Chemical properties:-
Blends of Portland cement with copper slag often have qualities that are comparable to those of Portland cement and fly ash. It might have pozzolanic qualities. It lowers the temperature of hydration. SiO2 (20–30%), Al2O3 (up to 8%), Fe2O3 (60–70%), and CaO (up to 5%), in general, are the main chemical components. Due to the excess of 70% in the proportions of iron, silica, and alumina oxide, this chemical composition aids in its pozzolanic action.
Effect of Copper Slag
It is suggested that substituting less than 40% copper slag for sand can produce high-strength concrete that is on par with or superior to the control mix; above this, the concrete’s microstructure develops more voids, microcracks, and capillary channels, which damages the concrete at an early strength level. The concrete’s workability and dynamic behavior can be enhanced by copper slag’s smooth, glassy surface texture, low moisture absorption, and exceptional compressibility. However, the compressive, flexural, and tensile splitting strengths are reduced by the increased fineness, the ferric oxide content, and the presence of excess water.

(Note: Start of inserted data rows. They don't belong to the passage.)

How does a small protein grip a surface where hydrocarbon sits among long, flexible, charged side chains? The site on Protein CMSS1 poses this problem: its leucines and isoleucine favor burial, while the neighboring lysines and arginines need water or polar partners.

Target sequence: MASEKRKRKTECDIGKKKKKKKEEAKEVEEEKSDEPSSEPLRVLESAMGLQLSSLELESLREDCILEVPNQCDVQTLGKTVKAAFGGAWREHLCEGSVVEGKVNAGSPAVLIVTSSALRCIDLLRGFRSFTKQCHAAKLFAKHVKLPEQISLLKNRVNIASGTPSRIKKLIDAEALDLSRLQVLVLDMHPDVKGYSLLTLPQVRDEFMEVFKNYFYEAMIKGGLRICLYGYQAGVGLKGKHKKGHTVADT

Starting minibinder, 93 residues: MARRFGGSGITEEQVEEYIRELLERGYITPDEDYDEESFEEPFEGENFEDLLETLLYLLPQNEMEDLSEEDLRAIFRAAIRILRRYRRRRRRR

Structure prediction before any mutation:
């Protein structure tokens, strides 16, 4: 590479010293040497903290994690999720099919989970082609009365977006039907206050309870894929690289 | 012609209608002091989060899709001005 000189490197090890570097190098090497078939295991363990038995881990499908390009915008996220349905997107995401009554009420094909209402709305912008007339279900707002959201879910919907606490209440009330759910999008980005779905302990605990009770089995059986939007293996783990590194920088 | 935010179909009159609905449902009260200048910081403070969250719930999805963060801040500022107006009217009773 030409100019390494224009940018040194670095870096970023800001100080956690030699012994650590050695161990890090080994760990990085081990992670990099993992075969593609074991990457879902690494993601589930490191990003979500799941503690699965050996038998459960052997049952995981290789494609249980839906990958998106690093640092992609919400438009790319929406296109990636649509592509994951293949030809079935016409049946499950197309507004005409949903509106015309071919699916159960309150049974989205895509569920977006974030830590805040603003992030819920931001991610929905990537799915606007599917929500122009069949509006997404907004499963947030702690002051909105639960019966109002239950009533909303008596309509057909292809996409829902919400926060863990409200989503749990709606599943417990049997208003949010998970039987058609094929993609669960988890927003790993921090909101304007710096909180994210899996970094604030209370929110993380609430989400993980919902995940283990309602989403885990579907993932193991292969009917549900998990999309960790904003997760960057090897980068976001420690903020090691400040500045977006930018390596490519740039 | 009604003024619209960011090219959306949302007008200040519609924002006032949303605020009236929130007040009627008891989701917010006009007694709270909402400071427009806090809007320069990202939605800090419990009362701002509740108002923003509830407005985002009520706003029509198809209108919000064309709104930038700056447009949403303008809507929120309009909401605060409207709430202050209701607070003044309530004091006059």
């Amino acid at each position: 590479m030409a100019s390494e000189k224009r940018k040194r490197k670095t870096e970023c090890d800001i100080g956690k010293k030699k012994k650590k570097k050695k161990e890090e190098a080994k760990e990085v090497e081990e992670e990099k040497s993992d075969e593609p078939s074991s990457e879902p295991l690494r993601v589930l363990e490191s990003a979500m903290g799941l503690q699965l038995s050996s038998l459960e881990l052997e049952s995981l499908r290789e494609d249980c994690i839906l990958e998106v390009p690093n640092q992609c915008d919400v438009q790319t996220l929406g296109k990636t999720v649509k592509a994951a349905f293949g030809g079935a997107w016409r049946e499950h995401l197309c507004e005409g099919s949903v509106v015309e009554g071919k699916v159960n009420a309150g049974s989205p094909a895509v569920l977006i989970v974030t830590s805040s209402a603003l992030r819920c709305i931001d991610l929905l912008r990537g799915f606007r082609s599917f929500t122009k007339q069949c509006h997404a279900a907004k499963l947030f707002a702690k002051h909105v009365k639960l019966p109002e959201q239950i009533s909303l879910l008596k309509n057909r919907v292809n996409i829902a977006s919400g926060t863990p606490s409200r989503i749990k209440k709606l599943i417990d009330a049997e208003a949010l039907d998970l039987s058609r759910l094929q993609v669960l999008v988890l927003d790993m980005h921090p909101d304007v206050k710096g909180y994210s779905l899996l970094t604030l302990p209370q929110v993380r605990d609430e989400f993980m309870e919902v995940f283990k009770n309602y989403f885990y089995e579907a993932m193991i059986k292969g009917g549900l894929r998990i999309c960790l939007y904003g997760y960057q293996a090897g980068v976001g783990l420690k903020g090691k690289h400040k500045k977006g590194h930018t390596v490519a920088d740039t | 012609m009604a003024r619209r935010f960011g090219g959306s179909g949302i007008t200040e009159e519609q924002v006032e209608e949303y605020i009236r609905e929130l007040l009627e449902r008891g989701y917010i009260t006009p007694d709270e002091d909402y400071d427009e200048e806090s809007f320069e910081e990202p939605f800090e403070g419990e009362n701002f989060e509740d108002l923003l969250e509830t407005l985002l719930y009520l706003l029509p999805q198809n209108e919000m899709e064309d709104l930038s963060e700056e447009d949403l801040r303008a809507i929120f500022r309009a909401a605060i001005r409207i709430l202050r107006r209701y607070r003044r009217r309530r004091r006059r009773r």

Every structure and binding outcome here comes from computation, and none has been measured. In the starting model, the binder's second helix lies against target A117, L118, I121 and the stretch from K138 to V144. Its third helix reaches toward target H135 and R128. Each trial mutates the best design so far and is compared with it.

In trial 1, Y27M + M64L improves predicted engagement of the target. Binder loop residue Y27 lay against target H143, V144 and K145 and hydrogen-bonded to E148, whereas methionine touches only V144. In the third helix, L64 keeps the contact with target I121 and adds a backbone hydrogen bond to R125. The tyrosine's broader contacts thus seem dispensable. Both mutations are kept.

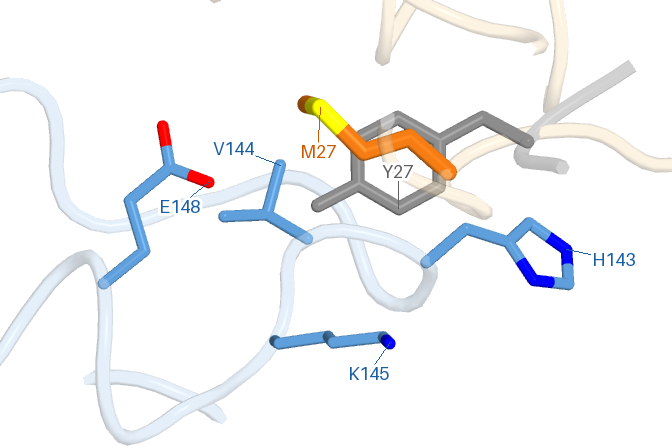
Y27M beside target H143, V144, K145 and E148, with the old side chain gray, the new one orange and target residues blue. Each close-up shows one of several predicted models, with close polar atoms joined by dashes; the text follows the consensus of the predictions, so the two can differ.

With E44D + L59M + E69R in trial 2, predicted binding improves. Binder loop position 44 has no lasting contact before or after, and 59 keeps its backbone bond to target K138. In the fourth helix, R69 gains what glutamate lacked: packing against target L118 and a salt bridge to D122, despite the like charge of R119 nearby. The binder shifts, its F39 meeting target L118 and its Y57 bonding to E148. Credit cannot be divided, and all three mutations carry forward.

Advantages of using Copper slag as Fine Aggregate.
- Because less waste is generated throughout the copper manufacturing process, using copper slag in place of FA benefits the environment.
- Additionally, it helps preserve natural fine aggregate.
- Solid hazardous and non-hazardous waste products should not be disposed of in landfills. Due of potential environmental consequences, this approach is not accountable. For the use or recycling of solid industrial waste materials, concrete is therefore a superior option.
- By substituting more copper slag for fine aggregates, it improves workability.
- The strength increased only slightly up to 40% or was about the same as the control mix.
Disadvantages of using copper slag as fine aggregates.
- Copper slag’s characteristics can alter due to changes in its chemical makeup. Therefore, it’s crucial to evaluate chemicals before employing them.
- The cohesiveness is negatively impacted by the glassy surface roughness of the copper slag particles.